The Mitsubishi Silver Pigeon is a series of scooters made in Japan by Mitsubishi between 1946 and 1963. The first was the C-10, based on a scooter imported from the United States by Koujiro Maruyama, which began production at the Nagoya Machinery Works of Mitsubishi Heavy Industries. Along with the Mizushima three-wheeler pickup truck it represented Mitsubishi's first contributions to the Japanese post-war personal transport boom. The Silver Pigeon's primary competitor was the Fuji Rabbit (and in 1954, the Honda Juno). Motor scooters were so important to the post-war vehicle industry that In May 1948 both a Silver Pigeon and a Rabbit were presented to the Emperor of Japan. The Society of Automotive Engineers of Japan lists the Silver Pigeon C-10 model introduced in 1946 as one of their 240 Landmarks of Japanese Automotive Technology.

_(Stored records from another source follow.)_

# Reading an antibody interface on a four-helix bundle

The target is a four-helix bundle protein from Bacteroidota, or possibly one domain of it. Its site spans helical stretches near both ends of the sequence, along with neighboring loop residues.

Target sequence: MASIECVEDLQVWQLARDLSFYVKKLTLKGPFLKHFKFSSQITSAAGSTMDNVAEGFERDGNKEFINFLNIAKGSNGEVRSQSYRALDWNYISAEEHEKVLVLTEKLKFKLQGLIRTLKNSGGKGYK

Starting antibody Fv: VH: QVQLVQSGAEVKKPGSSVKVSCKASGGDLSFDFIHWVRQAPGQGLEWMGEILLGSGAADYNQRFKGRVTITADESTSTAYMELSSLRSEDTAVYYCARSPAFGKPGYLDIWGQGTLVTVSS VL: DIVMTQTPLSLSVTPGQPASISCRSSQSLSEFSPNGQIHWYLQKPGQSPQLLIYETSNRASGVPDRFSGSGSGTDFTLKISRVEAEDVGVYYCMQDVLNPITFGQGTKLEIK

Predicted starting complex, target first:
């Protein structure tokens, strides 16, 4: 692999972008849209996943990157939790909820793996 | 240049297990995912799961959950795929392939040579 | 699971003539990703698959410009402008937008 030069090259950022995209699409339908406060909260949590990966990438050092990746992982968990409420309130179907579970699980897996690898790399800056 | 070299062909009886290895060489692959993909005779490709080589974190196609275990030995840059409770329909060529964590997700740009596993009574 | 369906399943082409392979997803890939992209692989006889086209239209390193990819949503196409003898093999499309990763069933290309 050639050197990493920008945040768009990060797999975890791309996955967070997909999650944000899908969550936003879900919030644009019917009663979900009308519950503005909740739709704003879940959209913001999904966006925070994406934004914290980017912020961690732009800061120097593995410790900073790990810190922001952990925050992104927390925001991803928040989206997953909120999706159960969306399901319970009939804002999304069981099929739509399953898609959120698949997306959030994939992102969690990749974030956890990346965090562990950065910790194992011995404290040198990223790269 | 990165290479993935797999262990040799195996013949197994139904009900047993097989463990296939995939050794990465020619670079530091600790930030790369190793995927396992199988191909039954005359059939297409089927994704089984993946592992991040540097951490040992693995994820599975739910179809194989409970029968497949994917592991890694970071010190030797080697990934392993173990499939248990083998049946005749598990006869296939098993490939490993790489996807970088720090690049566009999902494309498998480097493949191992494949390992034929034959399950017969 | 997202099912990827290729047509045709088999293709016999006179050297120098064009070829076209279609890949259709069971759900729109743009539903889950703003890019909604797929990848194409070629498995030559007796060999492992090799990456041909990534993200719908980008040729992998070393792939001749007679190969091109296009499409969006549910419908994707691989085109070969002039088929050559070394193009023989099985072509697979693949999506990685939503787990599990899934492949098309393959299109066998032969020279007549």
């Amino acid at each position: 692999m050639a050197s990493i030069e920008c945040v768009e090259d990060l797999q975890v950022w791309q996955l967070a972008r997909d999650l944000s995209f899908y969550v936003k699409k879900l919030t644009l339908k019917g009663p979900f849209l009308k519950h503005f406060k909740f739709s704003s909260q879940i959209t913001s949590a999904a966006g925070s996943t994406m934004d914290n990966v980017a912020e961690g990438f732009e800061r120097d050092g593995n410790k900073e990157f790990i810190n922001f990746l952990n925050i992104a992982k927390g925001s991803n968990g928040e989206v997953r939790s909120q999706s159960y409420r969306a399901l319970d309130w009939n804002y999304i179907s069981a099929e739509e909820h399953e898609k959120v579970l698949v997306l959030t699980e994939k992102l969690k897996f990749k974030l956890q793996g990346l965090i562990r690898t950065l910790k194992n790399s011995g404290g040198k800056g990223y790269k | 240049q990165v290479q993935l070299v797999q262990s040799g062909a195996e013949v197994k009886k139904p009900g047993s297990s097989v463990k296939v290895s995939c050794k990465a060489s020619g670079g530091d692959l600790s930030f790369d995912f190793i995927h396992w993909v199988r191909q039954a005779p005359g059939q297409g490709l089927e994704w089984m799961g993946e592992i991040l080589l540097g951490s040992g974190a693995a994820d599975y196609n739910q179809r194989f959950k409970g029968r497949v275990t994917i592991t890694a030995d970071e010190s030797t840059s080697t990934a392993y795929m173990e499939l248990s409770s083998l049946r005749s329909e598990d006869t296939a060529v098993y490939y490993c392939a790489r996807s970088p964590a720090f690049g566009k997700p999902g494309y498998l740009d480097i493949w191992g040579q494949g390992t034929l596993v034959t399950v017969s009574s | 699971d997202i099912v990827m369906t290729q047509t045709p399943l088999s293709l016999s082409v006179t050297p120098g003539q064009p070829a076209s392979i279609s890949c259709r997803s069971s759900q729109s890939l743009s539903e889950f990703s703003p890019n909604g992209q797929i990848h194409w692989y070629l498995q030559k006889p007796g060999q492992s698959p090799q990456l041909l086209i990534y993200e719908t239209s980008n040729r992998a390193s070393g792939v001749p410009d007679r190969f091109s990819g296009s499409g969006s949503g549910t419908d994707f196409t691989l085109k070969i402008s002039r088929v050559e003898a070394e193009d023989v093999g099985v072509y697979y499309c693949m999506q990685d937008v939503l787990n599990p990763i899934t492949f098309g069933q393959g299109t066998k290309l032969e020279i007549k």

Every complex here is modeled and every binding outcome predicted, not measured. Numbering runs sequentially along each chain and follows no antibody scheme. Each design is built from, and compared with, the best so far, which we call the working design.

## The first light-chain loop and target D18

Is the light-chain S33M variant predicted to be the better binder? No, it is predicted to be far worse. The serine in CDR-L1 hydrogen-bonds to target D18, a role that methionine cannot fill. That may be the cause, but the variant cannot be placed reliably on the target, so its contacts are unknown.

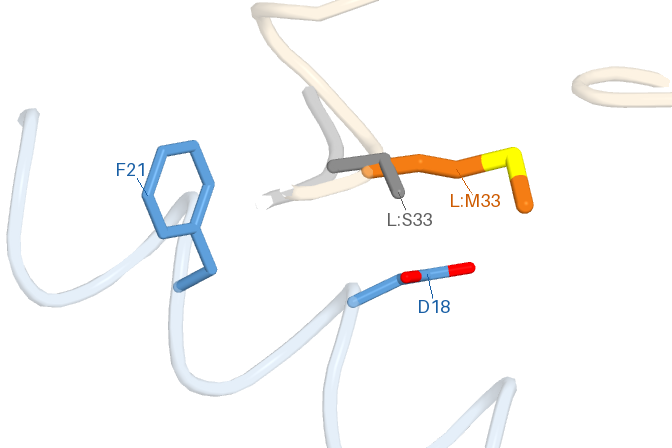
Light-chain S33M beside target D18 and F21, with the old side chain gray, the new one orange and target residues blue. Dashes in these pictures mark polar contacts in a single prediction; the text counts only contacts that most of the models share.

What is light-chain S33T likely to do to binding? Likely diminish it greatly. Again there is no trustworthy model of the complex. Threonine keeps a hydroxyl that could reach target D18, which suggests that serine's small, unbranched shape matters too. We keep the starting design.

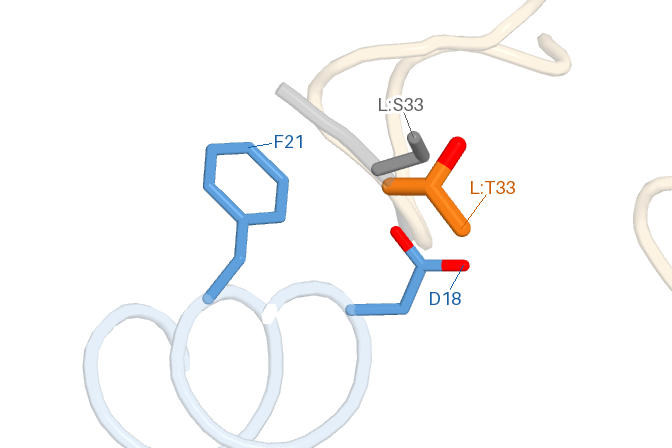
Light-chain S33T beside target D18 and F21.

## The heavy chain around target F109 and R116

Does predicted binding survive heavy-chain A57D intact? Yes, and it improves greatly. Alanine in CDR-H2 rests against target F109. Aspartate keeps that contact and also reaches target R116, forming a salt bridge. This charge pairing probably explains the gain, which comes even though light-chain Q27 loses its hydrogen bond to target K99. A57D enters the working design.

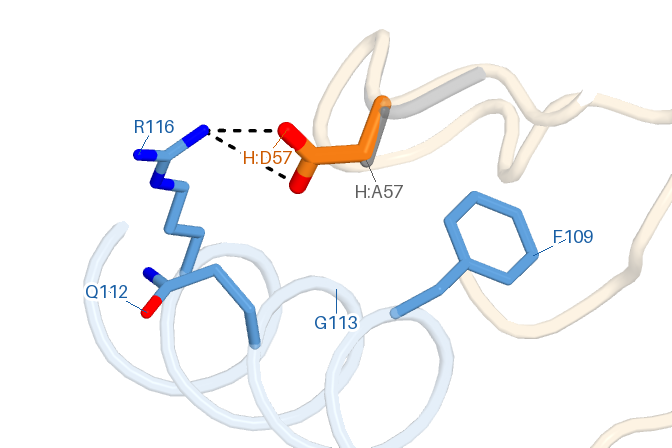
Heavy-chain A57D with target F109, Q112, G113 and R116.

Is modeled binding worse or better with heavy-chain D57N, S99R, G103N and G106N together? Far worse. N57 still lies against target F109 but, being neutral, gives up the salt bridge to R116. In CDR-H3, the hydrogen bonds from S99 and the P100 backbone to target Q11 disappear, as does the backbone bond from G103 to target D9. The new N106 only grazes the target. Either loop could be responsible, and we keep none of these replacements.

The Silver Pigeon proved sufficiently successful to remain in production for almost twenty years. Motor Cyclist magazine voted it "best in styling" for three consecutive years in the 1950s, a decade after its introduction, while from 1950 to 1964 it maintained an average 45 percent share of the domestic scooter market. American retailer Montgomery Ward imported the Silver Pigeon and sold it via their catalog under the Riverside captive import brand. By the time production came to an end in 1963 over 463,000 had been manufactured, with the 1960 C-200 proving the most popular individual model, with almost 38,000 sales.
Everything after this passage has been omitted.